ELISA concentrations of a MMP10, b IL-1R4, c IL-12P40, d IL-12P70, e TNFα, and f RANTES in plasma from patients treated with placebo (N = 19) or resveratrol (N = 19) for 52 weeks. Mean ± SD, p values and statistical methods are listed in Table 2
Cognitive outcomes
A reduction in mini-mental score examination (MMSE) scores was observed at 52 weeks compared to baseline in the placebo group (Fig. 3a, p < 0.01), but no significant change was detected in MMSE between baseline and 52 weeks with resveratrol treatment. ADCS-ADL scores showed a decline at 52 weeks compared to control (Fig. 3b) in both placebo (p < 0.001) and resveratrol (p < 0.001) groups; however, the decline in placebo was twofold greater than resveratrol at week 52 (Fig. 3c), suggesting that resveratrol may slow progressive cognitive and functional decline in mild to moderate AD subjects. There is no statistically significant association between the change in MMSE and change in each of CSF or plasma biomarker between baseline and 52 weeks (Table 3).

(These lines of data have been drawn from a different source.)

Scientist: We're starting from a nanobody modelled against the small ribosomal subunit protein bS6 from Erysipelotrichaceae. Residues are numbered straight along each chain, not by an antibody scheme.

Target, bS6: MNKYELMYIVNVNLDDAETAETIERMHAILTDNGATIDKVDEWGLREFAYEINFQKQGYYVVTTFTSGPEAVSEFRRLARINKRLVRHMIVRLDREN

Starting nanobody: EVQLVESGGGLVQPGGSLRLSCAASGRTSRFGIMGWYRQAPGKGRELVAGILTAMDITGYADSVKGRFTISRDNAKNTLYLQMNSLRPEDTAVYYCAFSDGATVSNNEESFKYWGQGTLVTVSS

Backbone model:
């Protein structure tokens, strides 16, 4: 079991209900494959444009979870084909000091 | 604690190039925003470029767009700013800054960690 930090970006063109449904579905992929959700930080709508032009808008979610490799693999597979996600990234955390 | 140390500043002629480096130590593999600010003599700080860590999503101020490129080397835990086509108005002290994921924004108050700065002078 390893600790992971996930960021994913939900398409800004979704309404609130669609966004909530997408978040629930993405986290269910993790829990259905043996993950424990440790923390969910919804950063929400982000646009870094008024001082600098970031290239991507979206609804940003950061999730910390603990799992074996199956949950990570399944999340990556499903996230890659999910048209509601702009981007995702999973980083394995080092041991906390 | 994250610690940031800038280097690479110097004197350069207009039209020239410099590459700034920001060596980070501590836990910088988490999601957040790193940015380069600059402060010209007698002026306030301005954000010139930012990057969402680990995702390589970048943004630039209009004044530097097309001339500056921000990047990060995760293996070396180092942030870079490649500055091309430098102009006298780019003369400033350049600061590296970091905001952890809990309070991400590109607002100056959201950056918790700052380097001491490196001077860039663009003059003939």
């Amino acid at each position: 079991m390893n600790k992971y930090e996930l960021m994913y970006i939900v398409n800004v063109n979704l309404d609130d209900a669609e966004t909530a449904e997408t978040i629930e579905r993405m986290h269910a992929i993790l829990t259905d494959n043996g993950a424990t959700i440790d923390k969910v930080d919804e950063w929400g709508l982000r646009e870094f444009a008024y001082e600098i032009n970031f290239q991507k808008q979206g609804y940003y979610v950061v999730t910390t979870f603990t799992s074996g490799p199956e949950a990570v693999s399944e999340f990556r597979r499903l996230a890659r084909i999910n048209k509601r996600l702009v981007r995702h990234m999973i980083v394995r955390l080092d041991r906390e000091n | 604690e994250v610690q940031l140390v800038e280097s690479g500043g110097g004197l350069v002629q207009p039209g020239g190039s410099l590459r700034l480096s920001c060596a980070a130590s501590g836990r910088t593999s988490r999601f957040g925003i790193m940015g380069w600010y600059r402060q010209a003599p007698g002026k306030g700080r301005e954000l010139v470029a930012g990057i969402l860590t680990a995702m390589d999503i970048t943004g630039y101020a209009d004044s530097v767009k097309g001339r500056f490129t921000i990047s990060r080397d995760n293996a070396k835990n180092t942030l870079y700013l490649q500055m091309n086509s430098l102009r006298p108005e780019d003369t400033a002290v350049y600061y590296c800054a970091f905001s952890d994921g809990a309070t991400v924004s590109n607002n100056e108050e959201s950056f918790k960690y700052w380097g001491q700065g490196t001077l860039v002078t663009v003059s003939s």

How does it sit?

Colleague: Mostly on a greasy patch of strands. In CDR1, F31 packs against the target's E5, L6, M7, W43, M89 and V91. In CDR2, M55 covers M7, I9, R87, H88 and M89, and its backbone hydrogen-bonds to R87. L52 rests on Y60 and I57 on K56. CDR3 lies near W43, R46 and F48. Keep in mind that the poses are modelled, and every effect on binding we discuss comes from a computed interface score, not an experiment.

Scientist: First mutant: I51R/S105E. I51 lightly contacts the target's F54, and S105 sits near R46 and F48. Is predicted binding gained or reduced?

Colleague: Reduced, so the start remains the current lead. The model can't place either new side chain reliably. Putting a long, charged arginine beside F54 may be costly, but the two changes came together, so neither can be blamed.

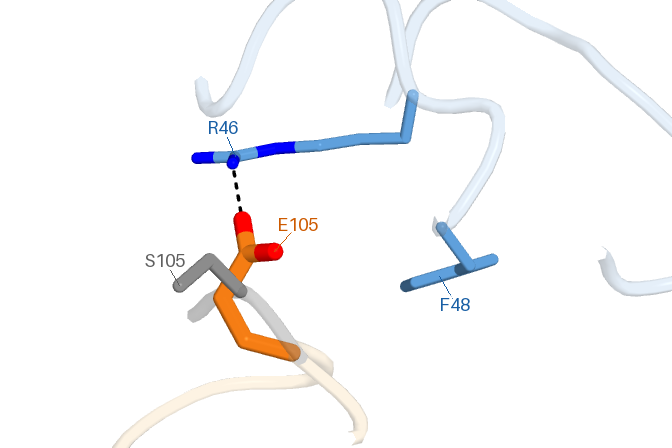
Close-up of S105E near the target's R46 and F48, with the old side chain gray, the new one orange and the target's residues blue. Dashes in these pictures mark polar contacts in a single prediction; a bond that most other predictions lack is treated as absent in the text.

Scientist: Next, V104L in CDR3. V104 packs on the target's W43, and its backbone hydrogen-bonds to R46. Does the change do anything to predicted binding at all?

Histograms represent a MMSE scores and b ADCS-ADL and c changes in ADL in placebo versus resveratrol groups in patients treated with placebo (N = 19) or resveratrol (N = 19) for 52 weeks. Mean ± SD, **p < 0.01, ***p < 0.001
Discussion
One of the most striking results of this study is the significant decrease in the level of CSF MMP9 after resveratrol treatment. MMP9 has recently emerged as a major player in several brain pathologies, including neurodegeneration and neuro-inflammation [5]. MMP9 regulates BBB permeability via release of cytokines and free radicals as well as cleavage of vascular basal lamina and/or tight junctions in the neurovascular unit in both MS and AD [6–8]. The decrease in CSF MMP9 levels suggests that resveratrol treatment may reduce CNS permeability and limit the infiltration of leukocytes and other inflammatory agents into the brain. MMP9-mediated breakdown of the basal lamina and destruction of gap junctions in the neurovascular unit result in increased CNS permeability and inflammation in autoimmune encephalitis, hypoxic brain injury, and other diseases [9, 10]. MMP9 knockout reduces neuro-inflammation in experimental autoimmune encephalomyelitis (EAE) [11], while CSF MMP9 is elevated in patients with bacterial meningitis and BBB damage [12]. Moreover, inhibition of MMP9 alleviates the neurological damage associated with human immunodeficiency virus (HIV) infection [13], suggesting that MMP9 activation is a response to HIV infection. These data are also supported by enhanced expression and activity of MMP9 in serum, CSF, and demyelinating lesions in MS [14], and abundant evidence of increased MMP9 expression and activity in ischemic stroke [15, 16]. Animal studies have also revealed significant increases in MMP9 levels after traumatic brain injury [17], but damage to the BBB and behavioral deficits are significantly attenuated in MMP9 knockout animals [18, 19].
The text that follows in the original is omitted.